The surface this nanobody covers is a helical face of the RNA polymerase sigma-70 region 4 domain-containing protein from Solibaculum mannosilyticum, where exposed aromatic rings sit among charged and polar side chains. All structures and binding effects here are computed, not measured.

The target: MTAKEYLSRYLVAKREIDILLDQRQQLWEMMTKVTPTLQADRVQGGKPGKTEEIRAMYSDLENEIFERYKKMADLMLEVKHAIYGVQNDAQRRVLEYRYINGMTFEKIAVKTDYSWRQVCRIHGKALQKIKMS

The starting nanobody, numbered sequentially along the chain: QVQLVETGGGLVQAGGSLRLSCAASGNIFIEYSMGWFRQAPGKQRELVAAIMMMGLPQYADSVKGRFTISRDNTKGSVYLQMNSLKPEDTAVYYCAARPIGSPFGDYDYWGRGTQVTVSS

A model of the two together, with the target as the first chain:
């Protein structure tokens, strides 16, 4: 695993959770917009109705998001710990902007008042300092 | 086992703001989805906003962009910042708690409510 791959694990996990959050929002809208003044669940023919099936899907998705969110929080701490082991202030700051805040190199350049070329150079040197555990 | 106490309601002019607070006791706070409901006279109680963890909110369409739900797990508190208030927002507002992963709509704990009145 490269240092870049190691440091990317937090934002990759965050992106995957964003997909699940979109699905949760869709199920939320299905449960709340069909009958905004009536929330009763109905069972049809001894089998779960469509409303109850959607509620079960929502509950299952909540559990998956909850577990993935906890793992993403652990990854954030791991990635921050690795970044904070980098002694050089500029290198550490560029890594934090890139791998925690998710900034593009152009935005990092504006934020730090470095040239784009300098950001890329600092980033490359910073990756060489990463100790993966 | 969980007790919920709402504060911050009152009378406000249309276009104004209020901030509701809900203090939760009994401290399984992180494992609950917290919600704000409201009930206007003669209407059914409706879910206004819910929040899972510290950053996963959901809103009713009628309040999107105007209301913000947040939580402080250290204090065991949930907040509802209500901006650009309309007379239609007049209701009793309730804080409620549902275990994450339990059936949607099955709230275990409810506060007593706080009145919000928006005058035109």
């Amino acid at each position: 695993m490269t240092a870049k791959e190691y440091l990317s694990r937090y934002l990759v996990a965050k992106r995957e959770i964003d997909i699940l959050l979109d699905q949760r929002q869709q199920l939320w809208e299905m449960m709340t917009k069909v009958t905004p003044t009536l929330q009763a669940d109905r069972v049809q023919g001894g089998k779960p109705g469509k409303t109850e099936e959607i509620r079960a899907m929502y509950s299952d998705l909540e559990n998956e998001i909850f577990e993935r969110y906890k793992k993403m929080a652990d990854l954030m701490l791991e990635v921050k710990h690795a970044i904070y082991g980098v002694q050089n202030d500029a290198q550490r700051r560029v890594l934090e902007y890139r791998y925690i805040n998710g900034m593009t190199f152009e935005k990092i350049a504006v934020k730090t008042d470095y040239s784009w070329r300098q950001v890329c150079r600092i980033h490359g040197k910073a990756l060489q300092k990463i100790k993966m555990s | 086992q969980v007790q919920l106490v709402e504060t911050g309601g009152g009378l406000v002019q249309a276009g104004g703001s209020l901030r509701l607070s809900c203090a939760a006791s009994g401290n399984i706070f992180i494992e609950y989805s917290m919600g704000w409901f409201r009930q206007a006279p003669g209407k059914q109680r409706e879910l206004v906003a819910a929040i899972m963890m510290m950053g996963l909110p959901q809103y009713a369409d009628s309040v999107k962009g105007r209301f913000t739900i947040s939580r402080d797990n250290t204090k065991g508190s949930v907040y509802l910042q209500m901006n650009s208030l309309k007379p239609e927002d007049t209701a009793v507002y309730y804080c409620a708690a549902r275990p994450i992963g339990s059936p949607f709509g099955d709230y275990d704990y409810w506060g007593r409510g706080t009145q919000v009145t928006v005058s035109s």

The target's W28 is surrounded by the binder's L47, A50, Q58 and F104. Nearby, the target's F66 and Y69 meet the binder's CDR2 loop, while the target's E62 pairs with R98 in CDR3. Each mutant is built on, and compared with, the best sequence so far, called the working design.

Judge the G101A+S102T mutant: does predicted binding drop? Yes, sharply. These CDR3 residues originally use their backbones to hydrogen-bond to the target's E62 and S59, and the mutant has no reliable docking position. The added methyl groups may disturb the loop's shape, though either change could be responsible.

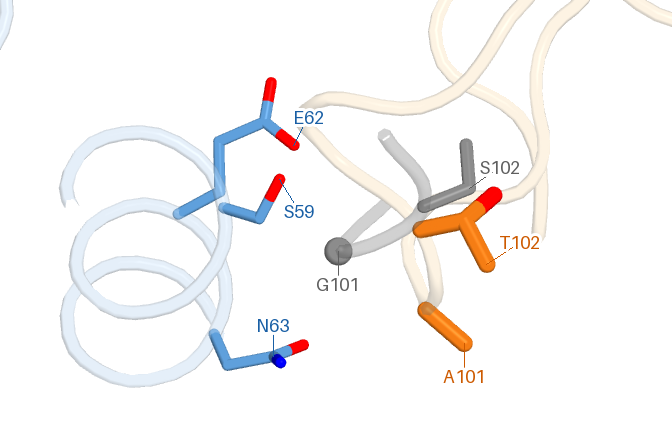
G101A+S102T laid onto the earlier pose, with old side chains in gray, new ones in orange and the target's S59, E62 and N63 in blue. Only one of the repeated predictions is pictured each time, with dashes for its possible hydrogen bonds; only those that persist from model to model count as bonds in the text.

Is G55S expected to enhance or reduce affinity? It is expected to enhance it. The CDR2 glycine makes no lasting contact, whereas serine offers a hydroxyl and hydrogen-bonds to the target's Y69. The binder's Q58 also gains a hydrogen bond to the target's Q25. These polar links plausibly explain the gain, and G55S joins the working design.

-------------------------

-- WORK REQUIRED --
Scan the material above for the string "from", returning each line that contains it.

-- ANSWER TO THE PROBLEM --
The surface this nanobody covers is a helical face of the RNA polymerase sigma-70 region 4 domain-containing protein from Solibaculum mannosilyticum, where exposed aromatic rings sit among charged and polar side chains. All structures and binding effects here are computed, not measured.
G101A+S102T laid onto the earlier pose, with old side chains in gray, new ones in orange and the target's S59, E62 and N63 in blue. Only one of the repeated predictions is pictured each time, with dashes for its possible hydrogen bonds; only those that persist from model to model count as bonds in the text.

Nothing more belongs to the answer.